Będziemy kontynuowali reformowanie wymiaru sprawiedliwości i liczymy na to, że pewne ideologiczne zacietrzewienie, które nie pozwalało dostrzec urzędnikom unijnym zalet i korzyści naszych działań, odejdzie do lamusa - mówił premier Mateusz Morawiecki w rozmowie z "Gazetą Polską".

Premier pytany, czy jest szansa na nowe otwarcie z Unią Europejską w sprawie praworządności odparł, że na to liczy.

Odpowiadając na kolejne pytanie stwierdził, że w "jakimś sensie" takie otwarcie już się rozpoczęło. "Trudno jednak na tym etapie rozstrzygnąć, czy ono doprowadzi do zakończenia naszego sporu z Unią w tym obszarze" - zaznaczył.

"Mogę jednak z całą mocą powiedzieć, iż będziemy kontynuowali reformowanie wymiaru sprawiedliwości i liczymy na to, że pewne ideologiczne zacietrzewienie, które nie pozwalało dostrzec urzędnikom unijnym zalet i korzyści naszych działań, odejdzie do lamusa" - oświadczył.

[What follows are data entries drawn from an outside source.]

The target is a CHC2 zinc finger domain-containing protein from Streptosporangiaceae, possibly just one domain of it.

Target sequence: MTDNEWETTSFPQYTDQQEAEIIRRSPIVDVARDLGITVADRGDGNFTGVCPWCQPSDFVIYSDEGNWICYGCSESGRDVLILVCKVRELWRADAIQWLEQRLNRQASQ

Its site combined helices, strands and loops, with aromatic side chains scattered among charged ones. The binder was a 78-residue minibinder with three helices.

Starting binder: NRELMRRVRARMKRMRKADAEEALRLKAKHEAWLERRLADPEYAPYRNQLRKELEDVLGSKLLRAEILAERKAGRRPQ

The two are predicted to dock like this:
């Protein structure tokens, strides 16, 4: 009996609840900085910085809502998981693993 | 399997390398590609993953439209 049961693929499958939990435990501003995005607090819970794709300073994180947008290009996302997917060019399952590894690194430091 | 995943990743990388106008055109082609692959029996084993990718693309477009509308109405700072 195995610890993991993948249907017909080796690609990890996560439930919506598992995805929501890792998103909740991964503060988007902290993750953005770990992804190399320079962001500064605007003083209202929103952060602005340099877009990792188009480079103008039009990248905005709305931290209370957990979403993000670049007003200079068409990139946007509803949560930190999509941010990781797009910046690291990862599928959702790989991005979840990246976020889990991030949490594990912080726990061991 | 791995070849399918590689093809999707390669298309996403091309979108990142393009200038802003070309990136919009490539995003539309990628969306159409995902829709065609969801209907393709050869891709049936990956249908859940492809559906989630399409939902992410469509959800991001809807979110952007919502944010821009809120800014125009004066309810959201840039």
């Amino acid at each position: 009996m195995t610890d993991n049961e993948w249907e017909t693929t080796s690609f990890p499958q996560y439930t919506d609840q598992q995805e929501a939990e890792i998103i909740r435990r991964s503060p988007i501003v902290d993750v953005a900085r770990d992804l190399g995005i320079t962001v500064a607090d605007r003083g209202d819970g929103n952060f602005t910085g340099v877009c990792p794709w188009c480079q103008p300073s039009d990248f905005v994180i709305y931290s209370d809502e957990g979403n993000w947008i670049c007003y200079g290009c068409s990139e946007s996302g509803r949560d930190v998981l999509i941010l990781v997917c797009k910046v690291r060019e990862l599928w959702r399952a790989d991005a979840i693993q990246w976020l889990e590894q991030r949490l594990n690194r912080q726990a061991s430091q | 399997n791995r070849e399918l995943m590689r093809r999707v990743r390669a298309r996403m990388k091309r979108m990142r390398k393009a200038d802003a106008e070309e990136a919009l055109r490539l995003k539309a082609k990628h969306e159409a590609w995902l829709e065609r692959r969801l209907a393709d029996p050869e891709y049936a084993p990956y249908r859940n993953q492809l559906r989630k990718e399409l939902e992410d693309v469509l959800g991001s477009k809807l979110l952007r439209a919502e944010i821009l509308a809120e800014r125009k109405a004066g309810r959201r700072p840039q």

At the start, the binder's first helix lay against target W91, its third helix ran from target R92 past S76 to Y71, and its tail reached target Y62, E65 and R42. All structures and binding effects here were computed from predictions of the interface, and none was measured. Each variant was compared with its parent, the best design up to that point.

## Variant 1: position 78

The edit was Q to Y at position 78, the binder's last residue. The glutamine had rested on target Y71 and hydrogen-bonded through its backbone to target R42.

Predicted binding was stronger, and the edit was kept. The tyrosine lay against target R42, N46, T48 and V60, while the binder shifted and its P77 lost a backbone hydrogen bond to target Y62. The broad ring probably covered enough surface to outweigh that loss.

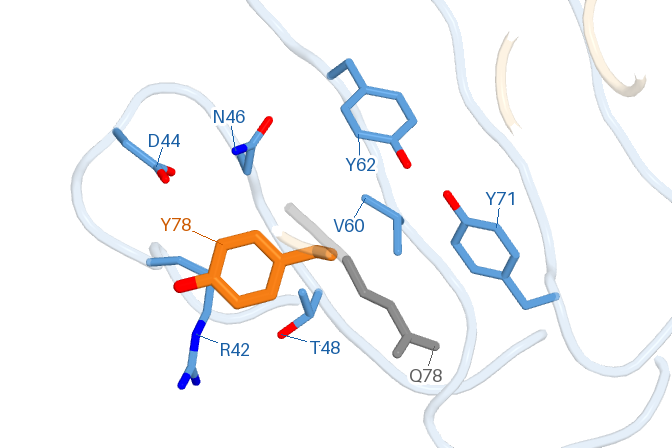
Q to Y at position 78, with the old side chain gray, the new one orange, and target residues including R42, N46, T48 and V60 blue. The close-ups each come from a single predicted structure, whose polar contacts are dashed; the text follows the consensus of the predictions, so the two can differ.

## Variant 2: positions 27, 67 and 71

Morawiecki dodał, że nieefektywne sądownictwo jest dziś "kulą u nogi naszego rozwoju gospodarczego". "Wszyscy powinniśmy mieć świadomość tego faktu. Nie może być tak, że sprawy mogą trwać 8, 10, a nawet 15 lat, kiedy mamy w Polsce ponad 10 tysięcy sędziów, czyli po Niemczech – najwięcej w Europie. Oczywiście Niemcy ludnościowo są ponad dwa razy większe od Polski. Gigantyczna nieefektywność. Warto zapytać, dlaczego" - powiedział szef rządu.